**Your task:** Your answer should hold every line of the records below that contains the string "YedF".

**Source data:**
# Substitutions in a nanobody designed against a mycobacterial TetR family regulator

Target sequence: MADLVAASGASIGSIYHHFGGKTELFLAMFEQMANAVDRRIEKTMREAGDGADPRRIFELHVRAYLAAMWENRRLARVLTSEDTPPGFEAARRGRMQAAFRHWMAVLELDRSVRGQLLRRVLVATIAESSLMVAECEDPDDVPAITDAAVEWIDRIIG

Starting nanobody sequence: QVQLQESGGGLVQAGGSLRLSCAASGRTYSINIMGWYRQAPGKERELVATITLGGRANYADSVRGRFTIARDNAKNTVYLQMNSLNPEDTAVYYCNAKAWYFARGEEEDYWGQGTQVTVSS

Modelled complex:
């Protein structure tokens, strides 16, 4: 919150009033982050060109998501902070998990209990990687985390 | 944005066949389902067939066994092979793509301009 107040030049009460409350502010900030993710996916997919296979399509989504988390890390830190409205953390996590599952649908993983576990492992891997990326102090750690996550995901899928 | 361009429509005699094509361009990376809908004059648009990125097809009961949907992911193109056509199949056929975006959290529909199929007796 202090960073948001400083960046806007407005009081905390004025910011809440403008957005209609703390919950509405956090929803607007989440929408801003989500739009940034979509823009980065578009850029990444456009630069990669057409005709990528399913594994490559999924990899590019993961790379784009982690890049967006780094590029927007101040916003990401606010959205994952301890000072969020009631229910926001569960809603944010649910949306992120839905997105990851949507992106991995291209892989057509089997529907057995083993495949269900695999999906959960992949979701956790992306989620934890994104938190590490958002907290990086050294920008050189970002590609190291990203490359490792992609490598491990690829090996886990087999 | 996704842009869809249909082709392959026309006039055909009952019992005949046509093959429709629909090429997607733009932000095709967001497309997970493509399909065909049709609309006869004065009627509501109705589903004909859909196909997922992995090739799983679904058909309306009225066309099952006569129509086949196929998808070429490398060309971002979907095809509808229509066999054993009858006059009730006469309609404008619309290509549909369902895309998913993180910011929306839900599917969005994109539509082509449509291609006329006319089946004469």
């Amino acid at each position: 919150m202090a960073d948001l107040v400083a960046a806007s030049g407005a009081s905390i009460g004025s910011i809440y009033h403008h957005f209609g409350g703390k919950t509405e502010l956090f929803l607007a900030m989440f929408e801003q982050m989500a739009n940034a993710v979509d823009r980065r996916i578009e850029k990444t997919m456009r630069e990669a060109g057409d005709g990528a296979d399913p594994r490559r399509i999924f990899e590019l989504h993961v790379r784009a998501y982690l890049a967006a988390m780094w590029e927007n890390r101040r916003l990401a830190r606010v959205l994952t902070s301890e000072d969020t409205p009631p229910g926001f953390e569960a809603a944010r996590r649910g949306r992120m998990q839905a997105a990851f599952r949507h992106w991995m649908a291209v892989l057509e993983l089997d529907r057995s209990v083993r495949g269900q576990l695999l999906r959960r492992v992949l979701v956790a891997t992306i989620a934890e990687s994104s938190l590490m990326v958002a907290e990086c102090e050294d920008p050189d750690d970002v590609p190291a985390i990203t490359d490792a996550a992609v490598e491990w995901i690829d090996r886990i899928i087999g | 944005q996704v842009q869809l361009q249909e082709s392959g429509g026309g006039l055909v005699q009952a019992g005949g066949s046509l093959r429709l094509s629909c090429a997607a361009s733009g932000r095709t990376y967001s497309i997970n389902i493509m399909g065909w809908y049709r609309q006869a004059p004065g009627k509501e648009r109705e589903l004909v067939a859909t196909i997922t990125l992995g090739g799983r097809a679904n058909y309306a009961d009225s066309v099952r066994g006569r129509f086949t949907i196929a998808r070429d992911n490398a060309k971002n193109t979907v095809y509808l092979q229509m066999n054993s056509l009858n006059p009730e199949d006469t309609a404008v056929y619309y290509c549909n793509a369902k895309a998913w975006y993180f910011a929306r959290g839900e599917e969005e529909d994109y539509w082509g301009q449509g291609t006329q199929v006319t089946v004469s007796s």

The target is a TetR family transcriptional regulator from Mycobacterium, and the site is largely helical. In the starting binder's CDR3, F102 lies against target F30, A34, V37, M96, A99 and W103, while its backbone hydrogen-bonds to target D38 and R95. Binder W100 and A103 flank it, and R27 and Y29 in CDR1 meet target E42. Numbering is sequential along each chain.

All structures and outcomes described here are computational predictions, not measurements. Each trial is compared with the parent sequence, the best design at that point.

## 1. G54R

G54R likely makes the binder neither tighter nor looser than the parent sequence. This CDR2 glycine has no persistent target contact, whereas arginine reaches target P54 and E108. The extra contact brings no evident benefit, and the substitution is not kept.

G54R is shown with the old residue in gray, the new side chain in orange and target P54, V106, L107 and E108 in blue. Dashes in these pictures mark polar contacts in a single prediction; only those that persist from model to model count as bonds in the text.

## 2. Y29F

--

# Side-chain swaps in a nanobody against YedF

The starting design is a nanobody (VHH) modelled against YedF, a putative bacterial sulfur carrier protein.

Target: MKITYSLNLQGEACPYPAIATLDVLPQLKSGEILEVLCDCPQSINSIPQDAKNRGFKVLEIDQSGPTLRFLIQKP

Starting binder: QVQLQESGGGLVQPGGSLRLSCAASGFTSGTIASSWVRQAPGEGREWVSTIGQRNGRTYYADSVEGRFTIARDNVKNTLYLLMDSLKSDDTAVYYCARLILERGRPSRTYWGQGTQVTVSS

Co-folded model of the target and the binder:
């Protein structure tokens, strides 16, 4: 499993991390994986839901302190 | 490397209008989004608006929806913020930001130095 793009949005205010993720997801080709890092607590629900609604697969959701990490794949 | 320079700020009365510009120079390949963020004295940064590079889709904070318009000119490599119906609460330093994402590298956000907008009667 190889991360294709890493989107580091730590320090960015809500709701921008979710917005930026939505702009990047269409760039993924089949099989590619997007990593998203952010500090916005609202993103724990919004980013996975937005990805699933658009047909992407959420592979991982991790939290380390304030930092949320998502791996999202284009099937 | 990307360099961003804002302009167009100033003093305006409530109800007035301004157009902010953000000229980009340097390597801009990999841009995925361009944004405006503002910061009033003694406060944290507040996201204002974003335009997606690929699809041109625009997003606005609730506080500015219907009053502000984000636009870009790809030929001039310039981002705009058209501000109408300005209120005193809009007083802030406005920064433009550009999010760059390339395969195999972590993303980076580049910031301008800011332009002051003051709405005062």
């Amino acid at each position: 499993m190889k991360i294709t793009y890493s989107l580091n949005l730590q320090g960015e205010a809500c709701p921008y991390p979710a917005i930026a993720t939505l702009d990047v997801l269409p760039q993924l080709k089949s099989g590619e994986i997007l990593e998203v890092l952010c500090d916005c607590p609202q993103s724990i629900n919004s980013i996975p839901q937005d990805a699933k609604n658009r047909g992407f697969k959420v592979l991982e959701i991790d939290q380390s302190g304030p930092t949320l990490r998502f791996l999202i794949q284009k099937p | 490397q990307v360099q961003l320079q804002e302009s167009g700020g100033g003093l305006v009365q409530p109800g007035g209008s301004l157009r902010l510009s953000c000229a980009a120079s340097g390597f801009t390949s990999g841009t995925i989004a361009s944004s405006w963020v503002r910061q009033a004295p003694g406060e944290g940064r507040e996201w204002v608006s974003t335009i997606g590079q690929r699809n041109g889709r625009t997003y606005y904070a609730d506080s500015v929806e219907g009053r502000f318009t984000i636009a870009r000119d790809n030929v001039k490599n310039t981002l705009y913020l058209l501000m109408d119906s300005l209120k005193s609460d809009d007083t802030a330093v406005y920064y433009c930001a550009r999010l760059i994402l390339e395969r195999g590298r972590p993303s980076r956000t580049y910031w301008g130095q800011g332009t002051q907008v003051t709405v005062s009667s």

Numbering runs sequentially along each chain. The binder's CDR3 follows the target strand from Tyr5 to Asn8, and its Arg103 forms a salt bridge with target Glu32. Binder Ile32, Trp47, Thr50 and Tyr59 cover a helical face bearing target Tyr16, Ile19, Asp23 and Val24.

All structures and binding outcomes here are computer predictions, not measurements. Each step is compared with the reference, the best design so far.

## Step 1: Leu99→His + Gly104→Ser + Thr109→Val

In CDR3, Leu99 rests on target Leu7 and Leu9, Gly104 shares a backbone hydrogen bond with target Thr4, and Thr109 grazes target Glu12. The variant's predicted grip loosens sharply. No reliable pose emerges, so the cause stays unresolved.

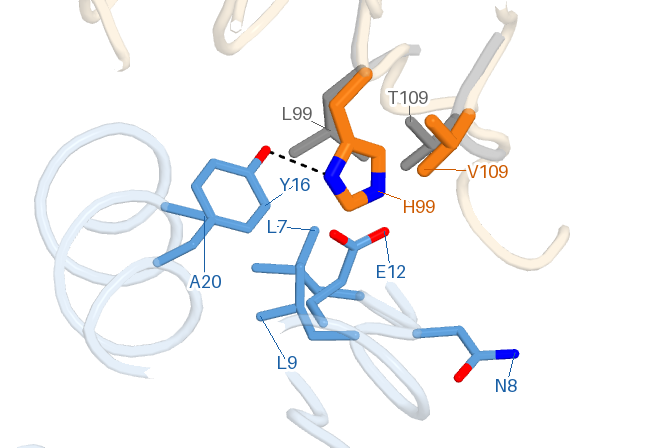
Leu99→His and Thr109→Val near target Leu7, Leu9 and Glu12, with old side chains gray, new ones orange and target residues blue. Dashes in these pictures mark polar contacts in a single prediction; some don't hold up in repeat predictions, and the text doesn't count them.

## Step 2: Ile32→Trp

**Task result:**
# Side-chain swaps in a nanobody against YedF
The starting design is a nanobody (VHH) modelled against YedF, a putative bacterial sulfur carrier protein.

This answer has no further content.